What should I do? Cheap curtains so if I have to replace again it won't cost a bunch? Or is there a type of window covering that can be completely raised during the day so it's out of the dog zone?
posted by rabbitrabbit to Shopping (10 answers total)
What about just regular honeycomb cellular shades? They raise all the way up.
posted by charmedimsure at 6:35 PM on April 29, 2015

Cheap. Target. Ikea. We have a bonkers shepherd and two cats and have come to understand the deep conclusive meaning of 'this is why we can't have nice things'.

To quote a household aphorism, you can be an animals person or a furniture person. You can't be both.
posted by A Terrible Llama at 6:39 PM on April 29, 2015 [10 favorites]

I suppose that crating the dog when you aren't home or confining him to a room where he can't do too much damage is not an option? If this is a regular issue, crate training might be much cheaper and easier than the blinds.
posted by sciatrix at 7:07 PM on April 29, 2015 [1 favorite]

Consider vertical blinds. Each slat is cheap to replace (they get bitten occasionally) and the dogs can stick their heads through without breaking them. Or strangling to death.
posted by Lyn Never at 7:26 PM on April 29, 2015 [5 favorites]

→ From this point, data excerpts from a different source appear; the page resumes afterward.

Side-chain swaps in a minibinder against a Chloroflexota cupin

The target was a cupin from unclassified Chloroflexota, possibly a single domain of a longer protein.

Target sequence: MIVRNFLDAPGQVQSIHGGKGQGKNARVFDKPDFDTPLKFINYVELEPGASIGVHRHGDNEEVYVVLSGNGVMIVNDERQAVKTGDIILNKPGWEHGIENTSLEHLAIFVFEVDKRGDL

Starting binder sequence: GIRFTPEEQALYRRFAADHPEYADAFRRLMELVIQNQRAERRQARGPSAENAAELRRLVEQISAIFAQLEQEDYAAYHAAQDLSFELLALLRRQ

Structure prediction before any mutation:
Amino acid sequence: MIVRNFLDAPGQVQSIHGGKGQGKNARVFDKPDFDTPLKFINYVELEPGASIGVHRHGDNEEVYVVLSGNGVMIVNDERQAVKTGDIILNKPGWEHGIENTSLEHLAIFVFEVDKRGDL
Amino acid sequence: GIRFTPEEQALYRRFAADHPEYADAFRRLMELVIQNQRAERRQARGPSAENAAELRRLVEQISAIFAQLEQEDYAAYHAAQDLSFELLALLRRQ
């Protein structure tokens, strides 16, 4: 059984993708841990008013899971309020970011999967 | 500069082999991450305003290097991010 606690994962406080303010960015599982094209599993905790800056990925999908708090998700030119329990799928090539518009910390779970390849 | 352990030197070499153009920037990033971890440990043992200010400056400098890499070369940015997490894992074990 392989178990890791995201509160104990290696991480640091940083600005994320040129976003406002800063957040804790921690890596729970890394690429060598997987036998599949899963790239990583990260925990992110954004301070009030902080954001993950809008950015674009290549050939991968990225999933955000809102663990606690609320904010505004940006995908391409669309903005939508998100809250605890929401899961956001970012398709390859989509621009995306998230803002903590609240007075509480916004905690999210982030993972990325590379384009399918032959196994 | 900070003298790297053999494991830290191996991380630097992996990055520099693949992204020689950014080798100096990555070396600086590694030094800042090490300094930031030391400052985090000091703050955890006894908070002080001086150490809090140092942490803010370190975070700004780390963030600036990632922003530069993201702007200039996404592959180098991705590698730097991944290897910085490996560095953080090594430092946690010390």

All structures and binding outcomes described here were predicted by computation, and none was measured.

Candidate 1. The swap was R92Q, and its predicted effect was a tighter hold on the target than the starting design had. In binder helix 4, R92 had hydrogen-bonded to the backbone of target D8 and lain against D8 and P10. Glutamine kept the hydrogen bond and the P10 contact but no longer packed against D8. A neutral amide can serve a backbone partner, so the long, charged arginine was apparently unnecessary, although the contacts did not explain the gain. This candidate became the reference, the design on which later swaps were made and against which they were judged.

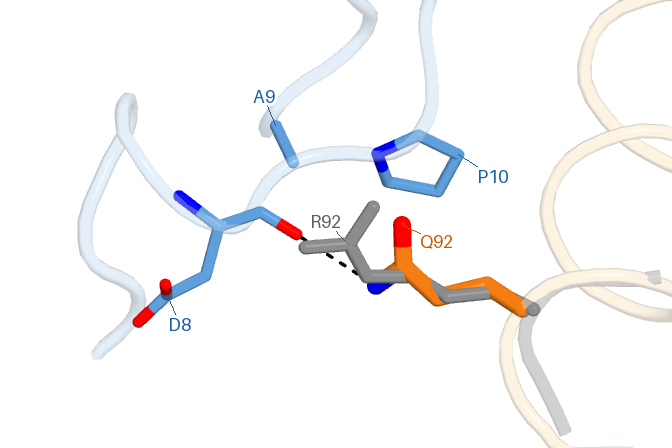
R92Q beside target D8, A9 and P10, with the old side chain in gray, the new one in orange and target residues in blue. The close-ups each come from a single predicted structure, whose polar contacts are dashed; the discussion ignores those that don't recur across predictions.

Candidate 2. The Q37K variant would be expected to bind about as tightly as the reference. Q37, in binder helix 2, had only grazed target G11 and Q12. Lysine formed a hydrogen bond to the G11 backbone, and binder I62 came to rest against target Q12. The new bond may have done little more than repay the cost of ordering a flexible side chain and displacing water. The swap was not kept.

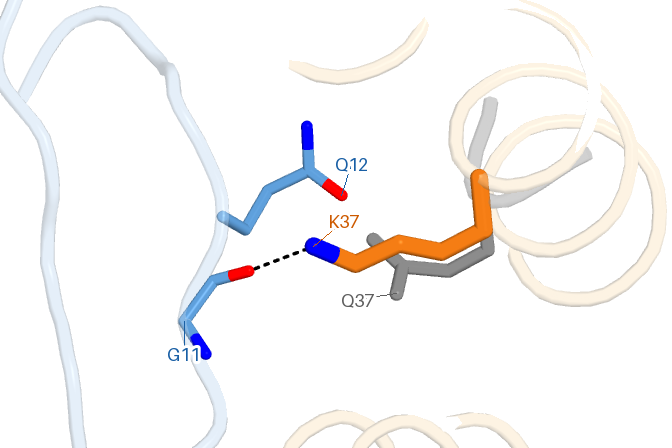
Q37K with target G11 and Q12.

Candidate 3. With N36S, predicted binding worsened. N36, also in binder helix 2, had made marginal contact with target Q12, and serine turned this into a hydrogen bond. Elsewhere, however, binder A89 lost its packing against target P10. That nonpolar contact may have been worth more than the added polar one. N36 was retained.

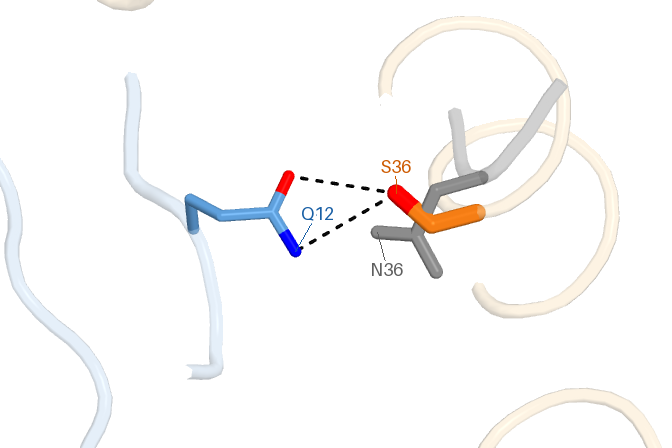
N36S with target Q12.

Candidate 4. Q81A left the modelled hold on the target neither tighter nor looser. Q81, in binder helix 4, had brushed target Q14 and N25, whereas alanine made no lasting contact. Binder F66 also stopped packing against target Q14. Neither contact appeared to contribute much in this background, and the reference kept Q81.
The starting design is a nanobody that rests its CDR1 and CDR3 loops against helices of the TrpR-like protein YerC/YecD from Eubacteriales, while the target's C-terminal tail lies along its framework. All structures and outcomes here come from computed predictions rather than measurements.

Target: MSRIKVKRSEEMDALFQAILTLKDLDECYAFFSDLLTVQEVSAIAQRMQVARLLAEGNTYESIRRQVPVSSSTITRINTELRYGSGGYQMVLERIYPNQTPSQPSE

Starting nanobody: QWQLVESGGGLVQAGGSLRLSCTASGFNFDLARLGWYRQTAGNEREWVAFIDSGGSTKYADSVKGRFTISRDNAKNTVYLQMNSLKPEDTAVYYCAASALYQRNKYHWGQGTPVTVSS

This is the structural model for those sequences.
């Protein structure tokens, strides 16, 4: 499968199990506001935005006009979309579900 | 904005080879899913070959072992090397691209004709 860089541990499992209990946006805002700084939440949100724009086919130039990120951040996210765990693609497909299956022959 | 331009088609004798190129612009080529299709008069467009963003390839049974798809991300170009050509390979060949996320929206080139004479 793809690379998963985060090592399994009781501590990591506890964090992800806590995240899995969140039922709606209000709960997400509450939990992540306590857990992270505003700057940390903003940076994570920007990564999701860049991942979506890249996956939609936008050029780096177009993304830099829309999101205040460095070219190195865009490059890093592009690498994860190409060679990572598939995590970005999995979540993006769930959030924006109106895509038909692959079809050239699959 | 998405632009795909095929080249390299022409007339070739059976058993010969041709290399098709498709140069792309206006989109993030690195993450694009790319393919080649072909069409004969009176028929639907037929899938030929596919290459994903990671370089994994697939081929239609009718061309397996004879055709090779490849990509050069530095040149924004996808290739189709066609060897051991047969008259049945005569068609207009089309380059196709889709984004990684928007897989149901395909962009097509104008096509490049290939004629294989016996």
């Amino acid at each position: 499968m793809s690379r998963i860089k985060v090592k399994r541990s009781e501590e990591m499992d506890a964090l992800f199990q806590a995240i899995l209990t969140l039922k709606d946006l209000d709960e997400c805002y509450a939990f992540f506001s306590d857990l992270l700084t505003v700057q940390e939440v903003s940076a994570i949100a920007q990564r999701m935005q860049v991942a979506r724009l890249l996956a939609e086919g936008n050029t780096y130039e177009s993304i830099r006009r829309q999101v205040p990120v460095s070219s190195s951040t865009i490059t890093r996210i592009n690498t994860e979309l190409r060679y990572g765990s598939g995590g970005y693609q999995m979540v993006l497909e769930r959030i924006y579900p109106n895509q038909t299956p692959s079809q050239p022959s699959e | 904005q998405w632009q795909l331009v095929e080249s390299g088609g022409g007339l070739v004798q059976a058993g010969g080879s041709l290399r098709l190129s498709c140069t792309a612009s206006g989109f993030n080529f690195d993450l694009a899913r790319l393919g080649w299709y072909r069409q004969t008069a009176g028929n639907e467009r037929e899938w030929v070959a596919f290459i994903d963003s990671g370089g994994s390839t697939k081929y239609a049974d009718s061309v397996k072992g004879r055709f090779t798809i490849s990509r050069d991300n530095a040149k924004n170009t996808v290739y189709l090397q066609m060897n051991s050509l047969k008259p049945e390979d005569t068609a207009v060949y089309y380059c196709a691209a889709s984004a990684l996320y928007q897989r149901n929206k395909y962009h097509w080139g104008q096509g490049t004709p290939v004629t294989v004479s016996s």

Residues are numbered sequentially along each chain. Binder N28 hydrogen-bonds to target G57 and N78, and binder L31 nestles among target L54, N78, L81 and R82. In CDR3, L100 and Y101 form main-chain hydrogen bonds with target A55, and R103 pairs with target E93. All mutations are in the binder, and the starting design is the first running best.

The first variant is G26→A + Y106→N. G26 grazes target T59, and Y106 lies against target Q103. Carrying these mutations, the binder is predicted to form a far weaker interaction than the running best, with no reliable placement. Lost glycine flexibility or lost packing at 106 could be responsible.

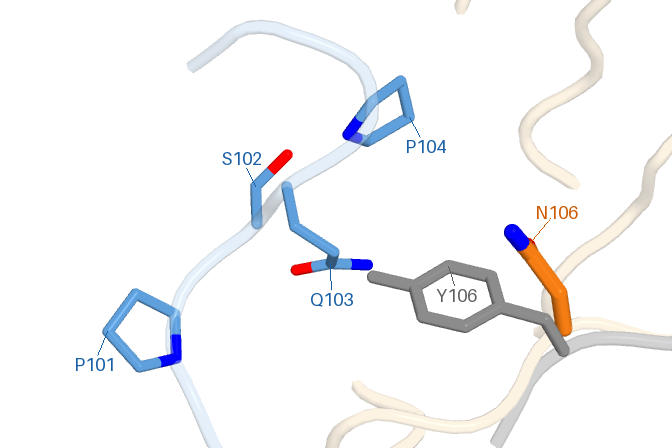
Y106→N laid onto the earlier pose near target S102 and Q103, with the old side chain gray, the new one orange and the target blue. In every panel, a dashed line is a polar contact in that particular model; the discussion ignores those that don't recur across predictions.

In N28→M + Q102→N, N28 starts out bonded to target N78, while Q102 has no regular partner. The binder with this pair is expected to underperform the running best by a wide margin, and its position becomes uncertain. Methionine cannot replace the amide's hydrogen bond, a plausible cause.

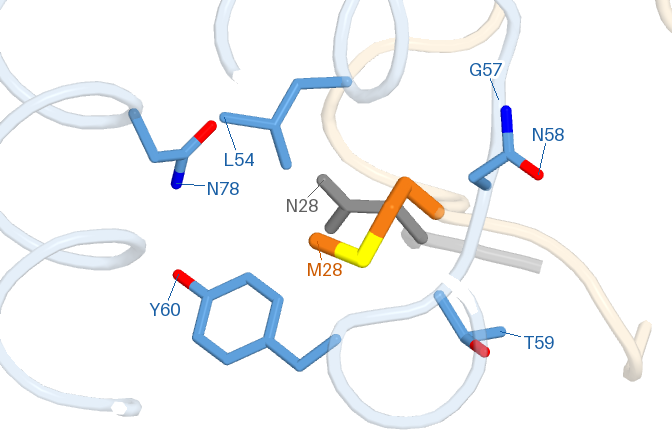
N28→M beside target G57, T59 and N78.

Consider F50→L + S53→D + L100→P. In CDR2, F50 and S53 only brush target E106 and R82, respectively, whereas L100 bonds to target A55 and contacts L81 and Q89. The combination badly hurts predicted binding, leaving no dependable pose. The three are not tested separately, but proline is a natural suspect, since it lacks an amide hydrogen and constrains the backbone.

Lace curtains,the dog can see out, doesn't need to move anything. Over curtains for the evening. Shopko is great for curtain panels and rods. Don't box up the dog, then he can't protect your property. Big barking dog, is the best burglary deterrent.
posted by Oyéah at 9:07 PM on April 29, 2015

Roller shades work well for our animals; when the shade is down, they can paw it away from the window and then sit between the shade and the window. Also, a roller shade can be rolled up completely, even higher than horizontal blinds or a Roman shade.
posted by neushoorn at 4:13 AM on April 30, 2015

I agree with crate training. Keep in mind that you do have neighbors that do not want to listen to your dog bark and tear your place up all day long. Until dog is trained, you can buy inexpensive bed sheets to hang up. Just stick a hem at one end to run the curtain rod through.

You could sew bells on the end and train your dog to stop when he hears the bells.
posted by myselfasme at 4:33 AM on April 30, 2015

In a similar situation, I used contact paper / stick-on drawer liners to cover the window itself to retrain the dog not to bark at all pedestrians. I've since removed it, but it did give me privacy for ~$1/roll and there are some neat patterns.
posted by bookdragoness at 6:26 AM on April 30, 2015 [2 favorites]

We've done very similar to bookdragoness, but with frosted privacy glass film, so light still comes in the house. Waxed paper taped to the glass works almost as well. We put it on the bottom half of our windows (double-hung style) as our dogs can't see out the top half. It keeps pedestrians from seeing into our house as well, so we can have the curtains open all day long with light streaming in (we love light).
posted by apennington at 7:02 AM on April 30, 2015

Is this a small or especially low window? Because every set of horizontal blinds I've ever had raise all the way up, to within a couple of inches of the top of the window.